Según la web especializada Jornal do Carro, lo ideal es hacer esta revisión en intervalos de seis a ocho meses. Aunque el propio conductor puede vigilar el nivel del depósito de agua con mayor frecuencia, para detectar mermas en el nivel que indqiuen una posible fuga en el radiador. Esta inspección debe realizarse siempre con el motor frío. 

Lo que no se aconseja es completar el nivel del depósito con agua del grifo. Algunos modelos sólo llevan líquido refrigerante con aditivos y otros pueden usar agua desmineralizada o desionizada, en proporciones variables. El agua común puede formar una corteza de minerales que afecte al propio radiador o a piezas como la bomba de agua y el propio bloque del motor.

La revisión del sistema de refrigeración se centra en el estado de conservación de las piezas del mismo y la presencia de eventuales fugas.
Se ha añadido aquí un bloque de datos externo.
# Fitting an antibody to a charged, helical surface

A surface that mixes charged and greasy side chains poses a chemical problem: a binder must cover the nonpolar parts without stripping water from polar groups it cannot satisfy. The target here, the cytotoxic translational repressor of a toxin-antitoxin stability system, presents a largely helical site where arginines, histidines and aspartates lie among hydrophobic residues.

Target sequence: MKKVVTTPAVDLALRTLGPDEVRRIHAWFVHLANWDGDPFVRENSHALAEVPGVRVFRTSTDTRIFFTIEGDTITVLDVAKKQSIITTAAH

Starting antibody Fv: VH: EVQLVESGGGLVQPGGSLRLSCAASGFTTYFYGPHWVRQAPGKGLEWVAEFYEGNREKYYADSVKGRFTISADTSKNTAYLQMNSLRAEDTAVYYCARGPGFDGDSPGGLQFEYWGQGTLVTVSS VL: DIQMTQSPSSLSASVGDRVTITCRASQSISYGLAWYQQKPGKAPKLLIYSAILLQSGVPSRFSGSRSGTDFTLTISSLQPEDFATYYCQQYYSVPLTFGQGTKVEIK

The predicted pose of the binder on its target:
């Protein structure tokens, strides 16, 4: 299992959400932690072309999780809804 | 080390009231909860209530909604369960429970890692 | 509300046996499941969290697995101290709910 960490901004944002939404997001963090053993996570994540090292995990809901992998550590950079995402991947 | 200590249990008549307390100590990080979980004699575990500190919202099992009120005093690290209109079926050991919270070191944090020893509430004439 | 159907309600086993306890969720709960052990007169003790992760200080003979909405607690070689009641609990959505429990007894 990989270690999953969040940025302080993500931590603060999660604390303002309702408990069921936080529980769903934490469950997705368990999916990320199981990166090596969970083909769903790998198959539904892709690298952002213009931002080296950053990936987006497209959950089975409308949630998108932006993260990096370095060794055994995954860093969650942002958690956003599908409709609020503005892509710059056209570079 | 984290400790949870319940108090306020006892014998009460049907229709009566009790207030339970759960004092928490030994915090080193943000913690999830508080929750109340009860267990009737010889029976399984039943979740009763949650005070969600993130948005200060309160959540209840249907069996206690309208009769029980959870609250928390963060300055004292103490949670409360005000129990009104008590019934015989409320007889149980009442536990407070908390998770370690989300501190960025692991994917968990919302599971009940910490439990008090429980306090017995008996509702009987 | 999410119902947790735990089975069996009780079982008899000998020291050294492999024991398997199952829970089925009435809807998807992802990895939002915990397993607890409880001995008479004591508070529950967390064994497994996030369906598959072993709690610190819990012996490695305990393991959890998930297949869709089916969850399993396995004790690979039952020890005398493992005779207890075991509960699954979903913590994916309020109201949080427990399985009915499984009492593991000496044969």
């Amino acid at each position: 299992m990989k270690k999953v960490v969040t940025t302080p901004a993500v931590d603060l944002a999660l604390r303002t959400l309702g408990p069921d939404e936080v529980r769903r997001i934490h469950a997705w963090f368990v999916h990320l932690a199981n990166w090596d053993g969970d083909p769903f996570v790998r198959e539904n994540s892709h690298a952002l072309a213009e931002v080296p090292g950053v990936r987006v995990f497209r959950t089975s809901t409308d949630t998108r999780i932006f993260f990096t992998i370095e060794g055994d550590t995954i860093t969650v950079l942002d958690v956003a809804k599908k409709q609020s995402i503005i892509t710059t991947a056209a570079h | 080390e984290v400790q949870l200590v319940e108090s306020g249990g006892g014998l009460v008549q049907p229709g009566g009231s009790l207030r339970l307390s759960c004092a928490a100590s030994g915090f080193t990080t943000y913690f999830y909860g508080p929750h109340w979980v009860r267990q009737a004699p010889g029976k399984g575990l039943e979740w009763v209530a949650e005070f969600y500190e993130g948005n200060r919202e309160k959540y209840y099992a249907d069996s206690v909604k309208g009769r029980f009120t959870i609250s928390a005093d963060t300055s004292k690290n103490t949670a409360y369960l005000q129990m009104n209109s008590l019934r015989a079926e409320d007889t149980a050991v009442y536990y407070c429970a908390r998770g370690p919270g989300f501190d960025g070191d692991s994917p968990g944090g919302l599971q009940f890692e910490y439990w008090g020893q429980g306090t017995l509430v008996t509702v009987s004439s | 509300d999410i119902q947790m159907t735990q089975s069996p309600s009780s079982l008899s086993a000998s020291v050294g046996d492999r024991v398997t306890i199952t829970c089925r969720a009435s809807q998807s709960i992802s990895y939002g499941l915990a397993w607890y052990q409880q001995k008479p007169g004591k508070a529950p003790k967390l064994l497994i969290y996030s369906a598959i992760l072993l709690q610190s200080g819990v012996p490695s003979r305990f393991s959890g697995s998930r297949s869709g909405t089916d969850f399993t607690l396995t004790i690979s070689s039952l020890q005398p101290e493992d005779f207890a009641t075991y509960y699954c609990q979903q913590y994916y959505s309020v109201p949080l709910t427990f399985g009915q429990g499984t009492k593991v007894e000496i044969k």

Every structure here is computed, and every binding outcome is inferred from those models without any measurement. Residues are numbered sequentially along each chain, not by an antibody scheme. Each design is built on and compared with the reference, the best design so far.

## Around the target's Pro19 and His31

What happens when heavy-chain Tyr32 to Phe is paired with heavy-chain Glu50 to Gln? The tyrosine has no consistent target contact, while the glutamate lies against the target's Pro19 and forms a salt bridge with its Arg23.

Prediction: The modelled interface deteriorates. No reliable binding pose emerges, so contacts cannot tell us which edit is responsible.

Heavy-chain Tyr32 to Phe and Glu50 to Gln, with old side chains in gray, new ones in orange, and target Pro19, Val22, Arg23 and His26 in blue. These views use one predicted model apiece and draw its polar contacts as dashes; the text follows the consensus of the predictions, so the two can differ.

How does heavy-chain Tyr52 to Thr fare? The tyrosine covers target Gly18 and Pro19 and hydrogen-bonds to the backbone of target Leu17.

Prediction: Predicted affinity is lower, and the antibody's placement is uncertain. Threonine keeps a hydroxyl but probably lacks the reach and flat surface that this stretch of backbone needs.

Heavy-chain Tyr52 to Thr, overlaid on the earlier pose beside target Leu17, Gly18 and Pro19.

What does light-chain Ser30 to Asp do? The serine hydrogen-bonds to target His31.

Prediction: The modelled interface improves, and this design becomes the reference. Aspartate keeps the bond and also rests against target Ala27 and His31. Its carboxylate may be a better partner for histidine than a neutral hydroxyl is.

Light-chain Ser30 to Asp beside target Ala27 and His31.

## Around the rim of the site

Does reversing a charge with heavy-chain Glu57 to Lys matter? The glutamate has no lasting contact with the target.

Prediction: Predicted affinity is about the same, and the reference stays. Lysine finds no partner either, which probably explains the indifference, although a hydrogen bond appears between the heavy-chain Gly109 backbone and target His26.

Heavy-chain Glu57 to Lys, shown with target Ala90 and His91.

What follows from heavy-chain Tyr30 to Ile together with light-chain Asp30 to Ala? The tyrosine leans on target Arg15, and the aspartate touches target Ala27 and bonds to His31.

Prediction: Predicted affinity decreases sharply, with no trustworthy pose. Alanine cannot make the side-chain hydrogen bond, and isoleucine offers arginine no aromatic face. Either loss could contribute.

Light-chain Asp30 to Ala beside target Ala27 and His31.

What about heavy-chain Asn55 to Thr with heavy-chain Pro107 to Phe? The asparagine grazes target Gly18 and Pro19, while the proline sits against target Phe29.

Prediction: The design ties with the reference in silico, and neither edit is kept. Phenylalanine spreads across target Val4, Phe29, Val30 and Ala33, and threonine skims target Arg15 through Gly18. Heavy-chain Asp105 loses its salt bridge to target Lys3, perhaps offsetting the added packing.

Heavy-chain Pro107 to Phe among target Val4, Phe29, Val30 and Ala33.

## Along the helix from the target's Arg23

La lista de piezas a revisar incluye: radiador, válvula termostática, manguitos, bomba de agua, depósito de agua y ventilador. El servicio suele incluir la limpieza de los componentes y la reposición del líquido refrigerante.

Si el radiador acumula excesiva suciedad o presenta agujeros, es preciso cambiarlo. En el caso de que los manguitos estén agrietadas o resecas, deben reemplazarse para evitar fugas.

También es necesario estar atento al indicador de temperatura del motor en el salpicadero mientras se conduce. Si la aguja alcanza la zona roja o el testigo se enciende, se está produciendo un sobrecalentamiento del motor, momento en el que habría que detener el vehículo. Si se sigue circulando, se quemaría la junta del cabezal y, lo más grave, se bloquearían los pistones, obligando a hacer un rectificado del motor o a sustituirlo, una avería especialmente cara.